Елизавета Васильевна сдерживала кашель, чтобы не пугать мужа нездоровьем. Он слышал это приглушенное, задавленное покашливание и приходил в отчаяние. Что делать? Его врачебные усилия были безрезультатны. Мороз обжигал слабые легкие Елизаветы Васильевны. Но она не слушалась его приказа не выходить из дома.
Как не выходить? А кто же тогда хозяйство будет вести? В постели лежать — к могиле бежать.
Она шла к исправнику просить дров, с казаками договаривалась о рыбе, заседателю Дееву несла деньги за сено. Александр Николаевич старался ее опередить в хозяйственных заботах, но она все мелочи в уме держала и была хитрее.
— Я уже сделала, иначе бы забыла, у меня скверная память, — с невинным видом говорила она, и торжество светилось в ее глазах.
Он воздевал в бессилии руки к небу.
Но утро было его торжеством: и печь растопить, и кофе сварить. Последнее он никому не доверял — ни слуге, ни жене, и по всему дому распространялся знойный запах кофе, напитка божественного, в котором теперь не угадывались пот и кровь далеких рабов.

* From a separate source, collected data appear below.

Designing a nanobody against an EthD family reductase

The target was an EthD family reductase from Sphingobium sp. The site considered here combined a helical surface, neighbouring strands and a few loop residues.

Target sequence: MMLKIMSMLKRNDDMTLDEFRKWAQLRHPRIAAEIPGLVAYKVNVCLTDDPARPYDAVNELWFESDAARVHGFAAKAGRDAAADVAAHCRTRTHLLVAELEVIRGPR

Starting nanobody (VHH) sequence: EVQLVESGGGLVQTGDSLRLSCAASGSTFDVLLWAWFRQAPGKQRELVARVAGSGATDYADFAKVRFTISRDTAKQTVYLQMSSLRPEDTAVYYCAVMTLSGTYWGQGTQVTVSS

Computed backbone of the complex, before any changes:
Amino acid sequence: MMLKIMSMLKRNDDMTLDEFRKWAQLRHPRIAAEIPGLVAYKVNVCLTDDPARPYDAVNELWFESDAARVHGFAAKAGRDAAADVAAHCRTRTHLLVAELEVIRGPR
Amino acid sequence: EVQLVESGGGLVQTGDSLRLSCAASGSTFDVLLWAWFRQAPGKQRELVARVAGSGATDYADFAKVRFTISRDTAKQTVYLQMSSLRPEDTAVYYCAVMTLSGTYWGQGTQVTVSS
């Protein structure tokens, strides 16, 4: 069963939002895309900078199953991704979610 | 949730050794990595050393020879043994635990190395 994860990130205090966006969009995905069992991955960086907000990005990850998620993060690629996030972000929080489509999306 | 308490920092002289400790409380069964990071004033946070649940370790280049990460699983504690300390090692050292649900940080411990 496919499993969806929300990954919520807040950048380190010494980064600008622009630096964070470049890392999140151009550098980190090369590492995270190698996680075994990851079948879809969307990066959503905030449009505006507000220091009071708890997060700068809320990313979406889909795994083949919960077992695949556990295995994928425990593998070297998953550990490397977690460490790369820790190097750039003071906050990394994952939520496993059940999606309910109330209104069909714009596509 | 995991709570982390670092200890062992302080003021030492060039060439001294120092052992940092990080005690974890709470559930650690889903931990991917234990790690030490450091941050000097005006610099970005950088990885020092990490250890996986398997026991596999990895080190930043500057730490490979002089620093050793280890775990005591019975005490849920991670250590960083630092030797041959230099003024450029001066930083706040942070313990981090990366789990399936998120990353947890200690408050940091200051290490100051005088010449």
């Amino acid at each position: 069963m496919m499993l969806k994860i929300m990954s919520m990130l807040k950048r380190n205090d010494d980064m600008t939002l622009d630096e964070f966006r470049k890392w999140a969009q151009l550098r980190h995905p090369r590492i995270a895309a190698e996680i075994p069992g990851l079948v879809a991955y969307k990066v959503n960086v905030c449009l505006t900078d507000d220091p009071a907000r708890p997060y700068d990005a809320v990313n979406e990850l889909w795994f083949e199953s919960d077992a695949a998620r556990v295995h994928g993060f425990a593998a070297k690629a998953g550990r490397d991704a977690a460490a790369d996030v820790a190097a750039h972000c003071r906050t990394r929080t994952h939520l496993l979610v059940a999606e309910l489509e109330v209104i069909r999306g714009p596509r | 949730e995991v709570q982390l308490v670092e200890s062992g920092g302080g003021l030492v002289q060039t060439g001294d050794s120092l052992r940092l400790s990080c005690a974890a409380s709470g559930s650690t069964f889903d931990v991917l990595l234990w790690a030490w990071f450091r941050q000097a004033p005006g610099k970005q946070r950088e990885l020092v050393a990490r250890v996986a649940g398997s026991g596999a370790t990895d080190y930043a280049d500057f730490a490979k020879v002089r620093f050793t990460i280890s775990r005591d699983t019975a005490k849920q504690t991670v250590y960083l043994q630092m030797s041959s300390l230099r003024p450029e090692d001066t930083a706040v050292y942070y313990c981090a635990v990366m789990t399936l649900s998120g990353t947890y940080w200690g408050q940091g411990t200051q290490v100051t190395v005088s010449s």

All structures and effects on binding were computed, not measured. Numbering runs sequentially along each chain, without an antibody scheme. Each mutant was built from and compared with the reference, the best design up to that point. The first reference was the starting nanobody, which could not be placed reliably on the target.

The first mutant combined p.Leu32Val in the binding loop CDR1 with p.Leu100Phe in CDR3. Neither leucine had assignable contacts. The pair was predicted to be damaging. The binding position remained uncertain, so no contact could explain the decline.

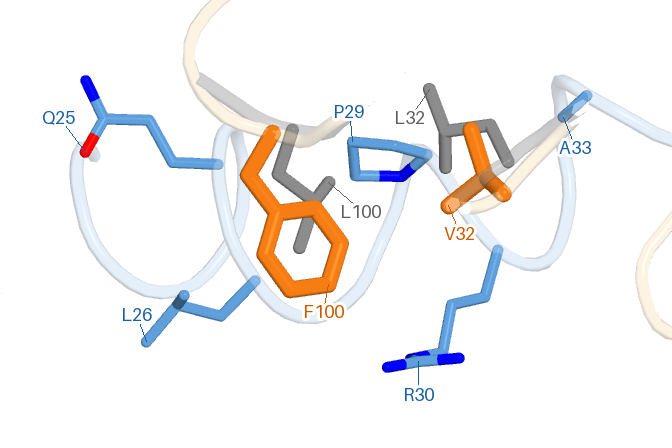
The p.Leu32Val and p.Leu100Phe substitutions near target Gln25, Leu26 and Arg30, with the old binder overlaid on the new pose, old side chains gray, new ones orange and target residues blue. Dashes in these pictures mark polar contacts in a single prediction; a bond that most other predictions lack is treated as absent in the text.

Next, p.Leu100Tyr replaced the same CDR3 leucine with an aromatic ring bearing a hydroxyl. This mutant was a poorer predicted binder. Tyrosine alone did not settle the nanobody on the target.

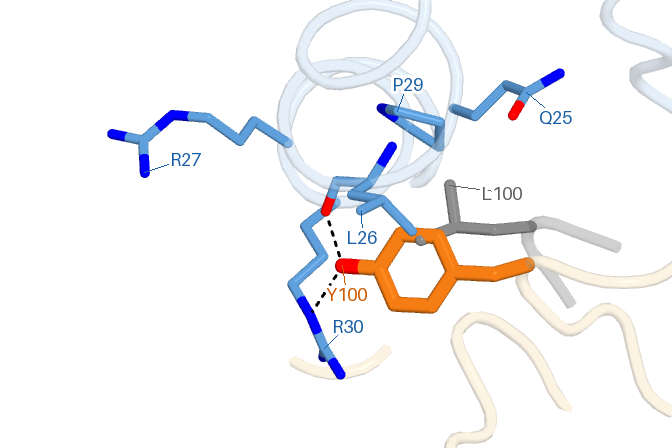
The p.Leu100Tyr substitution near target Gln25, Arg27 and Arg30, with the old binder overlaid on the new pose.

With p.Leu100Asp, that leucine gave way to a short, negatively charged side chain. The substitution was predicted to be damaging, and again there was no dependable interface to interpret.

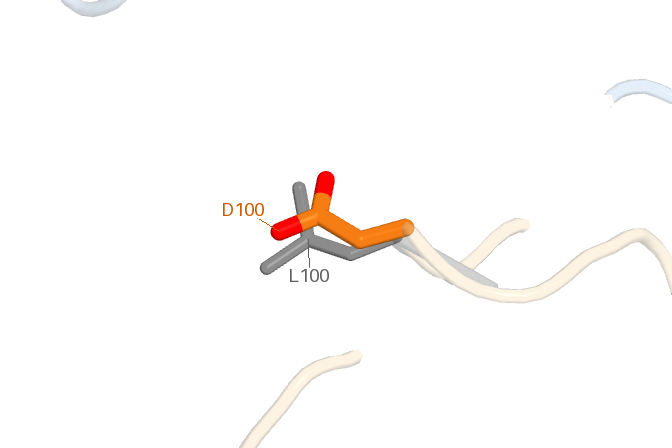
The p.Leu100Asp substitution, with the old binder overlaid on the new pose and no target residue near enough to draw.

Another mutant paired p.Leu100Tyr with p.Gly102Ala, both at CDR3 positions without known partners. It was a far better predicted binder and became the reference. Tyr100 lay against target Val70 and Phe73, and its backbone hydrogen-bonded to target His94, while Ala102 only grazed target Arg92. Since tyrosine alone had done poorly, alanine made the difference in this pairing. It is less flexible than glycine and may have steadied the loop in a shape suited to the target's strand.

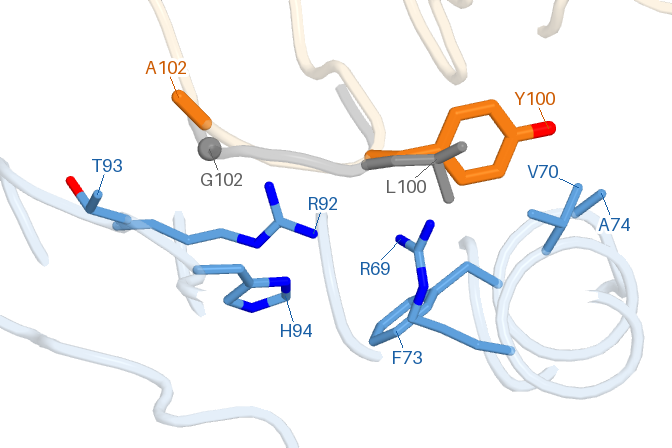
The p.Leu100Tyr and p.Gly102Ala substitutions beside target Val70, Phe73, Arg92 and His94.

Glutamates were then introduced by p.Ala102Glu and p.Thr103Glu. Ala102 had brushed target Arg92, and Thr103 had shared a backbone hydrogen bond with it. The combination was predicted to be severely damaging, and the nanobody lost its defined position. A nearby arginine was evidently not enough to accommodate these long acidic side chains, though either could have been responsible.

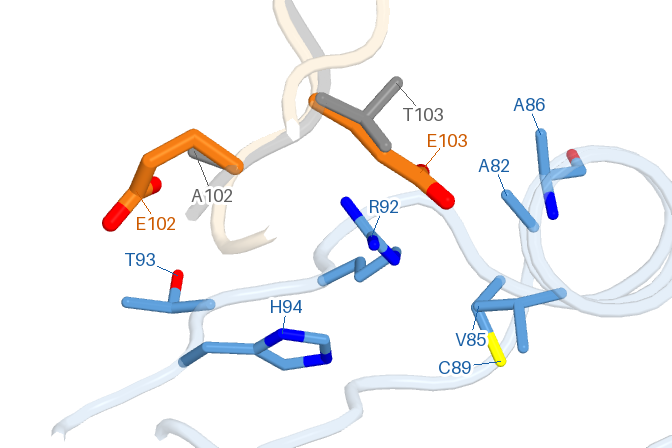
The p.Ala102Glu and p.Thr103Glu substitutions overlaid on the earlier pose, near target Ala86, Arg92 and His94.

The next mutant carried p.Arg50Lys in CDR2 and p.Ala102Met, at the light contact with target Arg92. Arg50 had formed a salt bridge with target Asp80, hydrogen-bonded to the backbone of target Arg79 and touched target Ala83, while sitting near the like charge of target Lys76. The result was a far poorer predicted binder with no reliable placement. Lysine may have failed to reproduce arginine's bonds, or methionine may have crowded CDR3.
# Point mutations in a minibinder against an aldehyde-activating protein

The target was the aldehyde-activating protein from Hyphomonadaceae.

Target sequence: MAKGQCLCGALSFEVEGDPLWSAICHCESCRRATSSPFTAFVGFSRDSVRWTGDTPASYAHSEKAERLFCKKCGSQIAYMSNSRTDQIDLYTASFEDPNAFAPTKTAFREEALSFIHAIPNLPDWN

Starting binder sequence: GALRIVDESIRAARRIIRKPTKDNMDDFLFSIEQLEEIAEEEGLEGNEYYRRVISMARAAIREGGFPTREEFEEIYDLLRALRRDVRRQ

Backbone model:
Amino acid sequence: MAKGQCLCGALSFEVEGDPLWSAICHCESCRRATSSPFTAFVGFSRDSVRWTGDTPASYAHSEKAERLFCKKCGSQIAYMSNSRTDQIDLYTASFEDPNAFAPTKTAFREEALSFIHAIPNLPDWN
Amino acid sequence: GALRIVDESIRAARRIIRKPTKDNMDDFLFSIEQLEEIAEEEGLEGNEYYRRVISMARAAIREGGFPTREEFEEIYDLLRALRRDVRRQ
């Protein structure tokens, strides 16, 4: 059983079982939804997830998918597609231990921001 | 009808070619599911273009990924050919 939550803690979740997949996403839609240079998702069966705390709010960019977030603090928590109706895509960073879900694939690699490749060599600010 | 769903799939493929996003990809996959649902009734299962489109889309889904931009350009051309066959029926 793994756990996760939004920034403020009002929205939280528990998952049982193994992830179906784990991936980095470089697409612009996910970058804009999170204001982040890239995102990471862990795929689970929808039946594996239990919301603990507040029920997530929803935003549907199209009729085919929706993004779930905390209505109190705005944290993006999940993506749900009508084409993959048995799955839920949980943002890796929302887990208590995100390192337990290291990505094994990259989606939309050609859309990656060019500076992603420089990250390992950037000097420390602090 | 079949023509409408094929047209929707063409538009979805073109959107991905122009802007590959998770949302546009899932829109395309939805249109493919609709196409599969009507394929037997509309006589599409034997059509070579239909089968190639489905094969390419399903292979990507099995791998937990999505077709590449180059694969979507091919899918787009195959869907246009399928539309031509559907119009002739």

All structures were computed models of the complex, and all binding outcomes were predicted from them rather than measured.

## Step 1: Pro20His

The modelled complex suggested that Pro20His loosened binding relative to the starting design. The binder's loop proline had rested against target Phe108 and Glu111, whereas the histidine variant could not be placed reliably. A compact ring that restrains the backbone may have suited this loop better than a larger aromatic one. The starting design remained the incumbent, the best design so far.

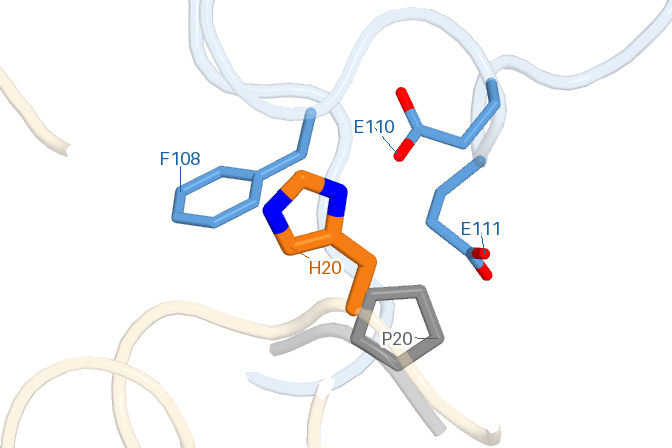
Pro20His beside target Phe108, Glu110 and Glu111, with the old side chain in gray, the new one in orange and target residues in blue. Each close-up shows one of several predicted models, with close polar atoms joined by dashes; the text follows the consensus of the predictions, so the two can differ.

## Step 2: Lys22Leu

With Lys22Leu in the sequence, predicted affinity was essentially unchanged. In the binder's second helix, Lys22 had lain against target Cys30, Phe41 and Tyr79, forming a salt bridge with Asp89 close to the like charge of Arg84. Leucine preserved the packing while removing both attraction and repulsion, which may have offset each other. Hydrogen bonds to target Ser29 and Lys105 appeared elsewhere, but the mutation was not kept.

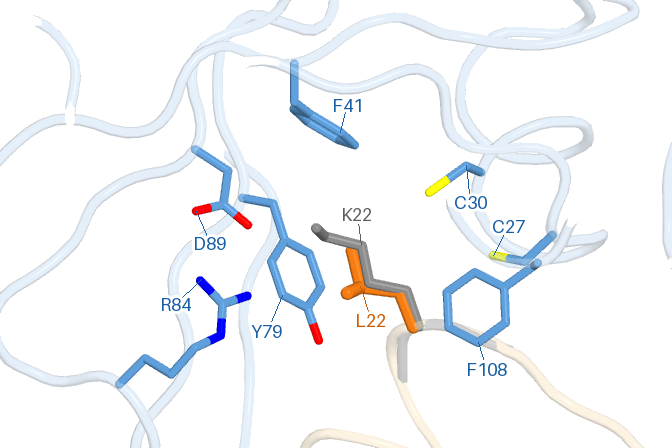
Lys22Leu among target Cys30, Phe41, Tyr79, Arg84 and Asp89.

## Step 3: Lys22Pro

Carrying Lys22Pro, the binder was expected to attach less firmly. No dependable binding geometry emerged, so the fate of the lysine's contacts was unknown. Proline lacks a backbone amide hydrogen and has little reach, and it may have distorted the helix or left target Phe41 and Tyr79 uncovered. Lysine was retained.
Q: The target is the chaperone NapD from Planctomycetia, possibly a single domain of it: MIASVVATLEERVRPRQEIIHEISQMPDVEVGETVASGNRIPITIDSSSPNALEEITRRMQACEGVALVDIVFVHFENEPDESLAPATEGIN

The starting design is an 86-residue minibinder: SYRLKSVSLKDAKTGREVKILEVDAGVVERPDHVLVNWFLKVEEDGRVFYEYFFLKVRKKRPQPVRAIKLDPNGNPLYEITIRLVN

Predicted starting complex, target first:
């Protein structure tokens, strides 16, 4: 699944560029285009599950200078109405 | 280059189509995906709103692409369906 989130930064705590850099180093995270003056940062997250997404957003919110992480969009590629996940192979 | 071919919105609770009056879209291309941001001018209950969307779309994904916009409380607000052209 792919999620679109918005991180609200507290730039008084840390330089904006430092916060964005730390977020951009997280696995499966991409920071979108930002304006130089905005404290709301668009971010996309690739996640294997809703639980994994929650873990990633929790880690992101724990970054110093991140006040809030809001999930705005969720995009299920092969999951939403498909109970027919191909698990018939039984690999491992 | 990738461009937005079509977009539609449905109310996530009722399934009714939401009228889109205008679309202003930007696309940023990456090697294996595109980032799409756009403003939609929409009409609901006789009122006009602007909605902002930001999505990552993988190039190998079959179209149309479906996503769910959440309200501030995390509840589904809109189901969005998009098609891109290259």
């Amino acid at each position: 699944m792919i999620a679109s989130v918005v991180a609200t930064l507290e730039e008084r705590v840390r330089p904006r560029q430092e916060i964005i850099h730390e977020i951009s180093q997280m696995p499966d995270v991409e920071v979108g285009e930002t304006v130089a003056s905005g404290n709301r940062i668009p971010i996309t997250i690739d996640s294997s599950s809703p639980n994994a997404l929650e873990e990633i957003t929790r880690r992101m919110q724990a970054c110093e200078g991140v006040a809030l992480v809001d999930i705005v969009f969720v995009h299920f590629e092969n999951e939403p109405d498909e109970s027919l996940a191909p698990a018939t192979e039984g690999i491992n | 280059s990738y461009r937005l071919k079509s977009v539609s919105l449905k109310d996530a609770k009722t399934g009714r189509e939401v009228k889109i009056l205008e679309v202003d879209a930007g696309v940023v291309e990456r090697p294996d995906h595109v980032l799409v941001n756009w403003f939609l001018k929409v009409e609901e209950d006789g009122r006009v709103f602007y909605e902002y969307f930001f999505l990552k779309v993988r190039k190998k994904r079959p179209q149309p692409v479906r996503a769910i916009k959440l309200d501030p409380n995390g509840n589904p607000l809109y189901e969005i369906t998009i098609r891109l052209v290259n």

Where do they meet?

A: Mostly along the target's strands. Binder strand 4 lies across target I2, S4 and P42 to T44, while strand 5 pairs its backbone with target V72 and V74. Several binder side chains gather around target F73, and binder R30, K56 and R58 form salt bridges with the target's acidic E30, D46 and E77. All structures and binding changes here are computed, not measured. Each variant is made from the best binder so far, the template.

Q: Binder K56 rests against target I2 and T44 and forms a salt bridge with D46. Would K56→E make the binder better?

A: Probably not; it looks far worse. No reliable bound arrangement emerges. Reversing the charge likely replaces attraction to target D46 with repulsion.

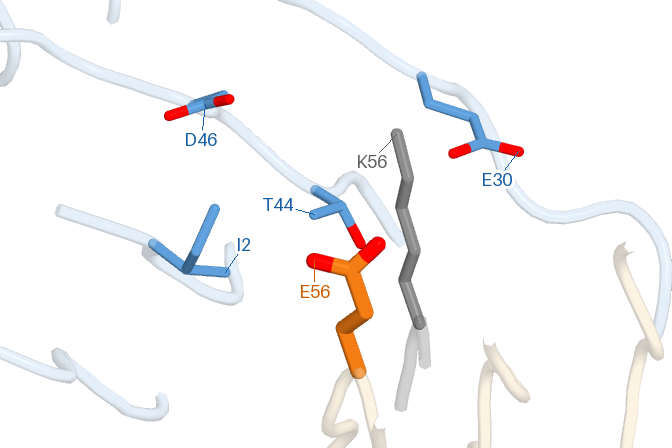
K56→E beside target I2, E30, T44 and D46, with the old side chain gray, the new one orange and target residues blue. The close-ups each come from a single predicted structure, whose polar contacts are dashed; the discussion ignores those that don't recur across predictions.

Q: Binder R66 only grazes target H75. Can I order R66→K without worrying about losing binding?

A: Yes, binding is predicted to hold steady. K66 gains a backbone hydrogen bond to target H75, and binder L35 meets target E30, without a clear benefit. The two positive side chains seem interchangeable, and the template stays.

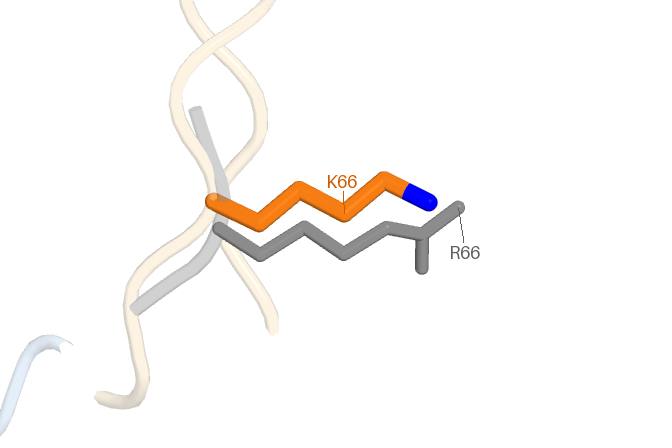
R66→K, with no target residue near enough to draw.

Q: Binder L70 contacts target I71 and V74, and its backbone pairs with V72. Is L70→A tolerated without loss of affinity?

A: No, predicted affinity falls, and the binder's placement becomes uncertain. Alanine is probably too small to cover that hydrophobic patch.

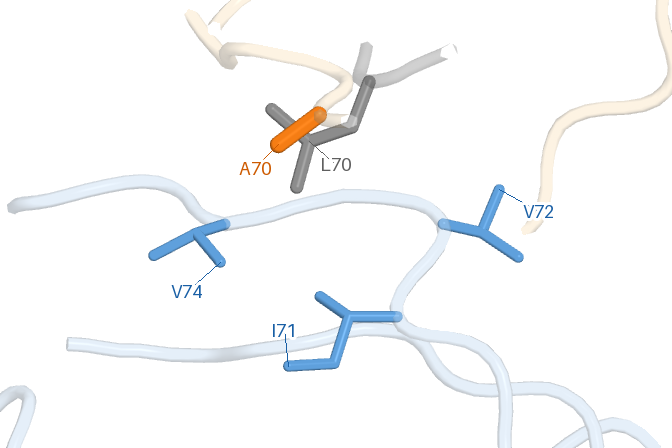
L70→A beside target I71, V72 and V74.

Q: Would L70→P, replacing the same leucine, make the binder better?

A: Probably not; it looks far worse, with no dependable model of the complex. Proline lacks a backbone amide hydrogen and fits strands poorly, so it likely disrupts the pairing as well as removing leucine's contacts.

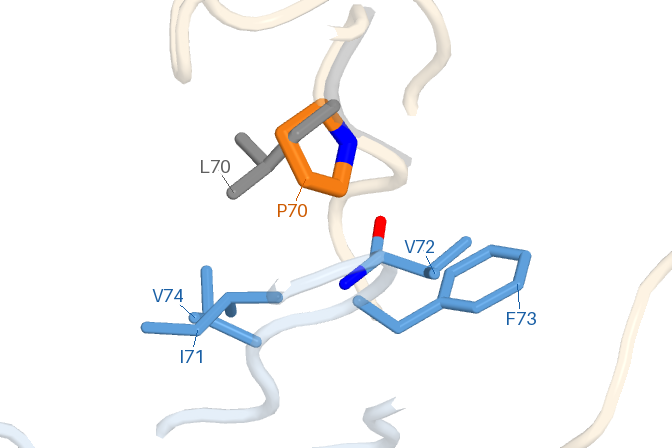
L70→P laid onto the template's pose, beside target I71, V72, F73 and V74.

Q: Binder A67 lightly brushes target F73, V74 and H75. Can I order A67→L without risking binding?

К полудню из-за гор выходило солнце, серебром искрился морозный узор на маленьком оконце в кабинете, и настроение поднималось. "Вот видишь, я совсем не кашляю, — замечала Елизавета Васильевна. — Жизнь есть движение".
Он много двигался. Он работал одержимо, с яростью, словно боясь на минуту остановиться и затосковать.
В Илимском остроге зимой все как будто застывало в неподвижности. В долине, окруженной лесистыми горами, солнце медленно перекатывалось в цепенеющем воздухе. Почти не было ветра, и дымы из труб выстраивались столбами. Собаки прятались от холода в укромных местах, люди предавались Бахусу: хлебного вина на купеческих складах хватало — по четверти ведра на человека, если считать население на пятьсот верст вокруг, включая женщин и детей.
45 домов, 250 душ обоего пола — весь Илимск. Высокий черный забор и несколько деревянных башен служили защитой от нападения туземных племен.